There is one pathologist and two radiologists, and there are publicly available chemotherapy services available to paediatric cases (children) only, and publicly available cancer surgery services.
But there are no public operational cancer units, no medical oncologists or publicly available radiotherapy services, or radiation oncologists.
Importantly, there are also no formal palliative care services, beyond the work of the Samoa Cancer Society.
The report found there is oral morphine available, but it is commonly out of stock in rural Samoa.
Some 16,2000 new cancer cases and 9800 cancer deaths are reported in Pacific Islands countries and territories annually, according to a report by the Global Cancer Observatory last year.
“The cancer profile of the Pacific Island countries and territories tells a story of ongoing transition from cancers associated with infection to those associated with high-income lifestyles,” the report states.
“A double burden emerges in the Pacific, with a profile that includes cancers linked to poverty and infection coinciding with those cancers that are more associated with a changing diet, physical inactivity, obesity, and exposure to tobacco, such as lung, breast and uterine cancers.”
The Pacific Islands (excluding territories of the United States) have the added barrier of low quality and availability of both diagnostic information, and death certificates.
So, the region’s cancer estimates may well be lower than is accurate.
To counter this, The Global Initiative for Cancer Registry Development is establishing a Pacific Cancer Registry Hub, to help those without develop better cancer surveillance and therefore have better policy and decision making data.
Pacific Islands Countries and Territories (P.I.C.T.s) stand out for their lack of cancer control plans and services. There are several barriers to a comprehensive cancer control plan, including poor access to information and laboratory systems.
The region is also struggling with diagnosis and treatment, with a lack of pathways to service and available diagnostic services.
“P.I.C.T.s face numerous challenges in enhancing these process and few, if any, examples of documented cancer-specific pathways for diagnosis and referral exist.
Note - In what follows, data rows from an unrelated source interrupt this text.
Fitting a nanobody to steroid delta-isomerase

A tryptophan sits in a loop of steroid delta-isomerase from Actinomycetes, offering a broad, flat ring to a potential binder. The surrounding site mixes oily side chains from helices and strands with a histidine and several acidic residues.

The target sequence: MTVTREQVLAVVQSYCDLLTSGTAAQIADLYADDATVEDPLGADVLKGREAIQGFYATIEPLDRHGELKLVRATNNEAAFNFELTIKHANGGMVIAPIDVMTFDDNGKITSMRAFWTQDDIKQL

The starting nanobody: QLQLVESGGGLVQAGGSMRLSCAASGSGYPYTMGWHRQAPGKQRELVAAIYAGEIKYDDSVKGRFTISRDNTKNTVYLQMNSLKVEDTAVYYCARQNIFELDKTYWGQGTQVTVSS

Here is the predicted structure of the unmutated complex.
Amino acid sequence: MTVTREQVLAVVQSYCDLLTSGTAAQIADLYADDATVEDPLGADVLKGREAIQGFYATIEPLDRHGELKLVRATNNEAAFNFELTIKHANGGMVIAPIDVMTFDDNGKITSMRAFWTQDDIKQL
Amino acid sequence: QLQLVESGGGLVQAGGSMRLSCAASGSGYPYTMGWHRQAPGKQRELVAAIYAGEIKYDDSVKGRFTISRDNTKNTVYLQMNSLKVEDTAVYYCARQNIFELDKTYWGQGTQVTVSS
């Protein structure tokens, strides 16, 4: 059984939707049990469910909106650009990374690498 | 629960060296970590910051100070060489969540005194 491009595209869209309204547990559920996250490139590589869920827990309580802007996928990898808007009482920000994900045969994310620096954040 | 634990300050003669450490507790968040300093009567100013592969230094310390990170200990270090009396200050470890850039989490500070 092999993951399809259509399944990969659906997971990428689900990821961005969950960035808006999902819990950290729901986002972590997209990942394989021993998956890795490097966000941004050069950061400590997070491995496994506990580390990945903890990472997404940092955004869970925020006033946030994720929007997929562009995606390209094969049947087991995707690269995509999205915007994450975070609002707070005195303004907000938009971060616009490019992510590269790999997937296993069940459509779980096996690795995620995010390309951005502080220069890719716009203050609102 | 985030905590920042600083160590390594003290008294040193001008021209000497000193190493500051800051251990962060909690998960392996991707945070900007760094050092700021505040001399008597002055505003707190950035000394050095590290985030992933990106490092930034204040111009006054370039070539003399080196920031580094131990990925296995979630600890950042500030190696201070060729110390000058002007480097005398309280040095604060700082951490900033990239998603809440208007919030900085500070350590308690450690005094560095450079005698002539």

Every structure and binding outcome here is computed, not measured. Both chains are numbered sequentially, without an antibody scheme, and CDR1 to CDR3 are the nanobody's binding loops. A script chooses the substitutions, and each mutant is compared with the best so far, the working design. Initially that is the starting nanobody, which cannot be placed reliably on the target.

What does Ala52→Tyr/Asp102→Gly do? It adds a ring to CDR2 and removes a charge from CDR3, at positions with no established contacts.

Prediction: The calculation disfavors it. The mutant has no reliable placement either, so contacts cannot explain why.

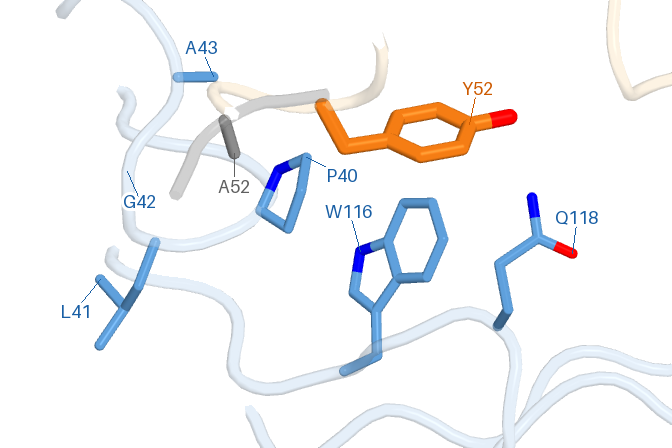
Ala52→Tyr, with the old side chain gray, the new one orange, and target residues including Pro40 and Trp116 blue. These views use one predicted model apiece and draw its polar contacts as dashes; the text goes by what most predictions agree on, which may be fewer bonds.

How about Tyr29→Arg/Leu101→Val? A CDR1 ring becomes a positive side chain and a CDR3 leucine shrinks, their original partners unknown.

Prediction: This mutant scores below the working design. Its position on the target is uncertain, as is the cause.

“Less than a third of the 22 P.I.C.T.s have a full-time pathologist or radiologist. The remainder of P.I.C.T.s send specimens and patients overseas for diagnostic tests, which is expensive and can result in considerable delays.”
Cancer, and the rising crisis of N.C.D.s are putting Pacific Islands in a no-win situation, the report finds.
The region is struggling to maintain a strong health workforce, and trade, globalisation and climate change each have unique pressures on the food sources available to islanders.
Cheap, processed foods rich in carbohydrates, free sugars, trans fats and salt are contributing to the non-communicable disease epidemic and obesity related cancers, and the the National Kidney Foundation of Samoa estimates 11.5 per cent of adults have chronic kidney disease.
Climate change is threatening locally grown food and access to clean water, and increasing dependence on imported foods.
These all adds to the obesity risk, the report states:
“In 2007, Samoa banned the importation of cheap high-fat turkey tails as part of its efforts to combat N.C.D.s; however, in 2011, the ban was reversed to meet conditions of international trade agreements.”
“The effects of climate change in combination with disruptions to health-care services and environmental infrastructure and population displacement increase both the drivers for and effects of N.C.D’s.”
Local authors to the Lancet report were: Dr. Alec Ekeroma and Dr. Malama Laura Tafuna’i from the National University of Samoa and Dr. Filipina Amosa-Lei Sam in the Pathology Department of the Tupua Tamasese Meaole Hospital.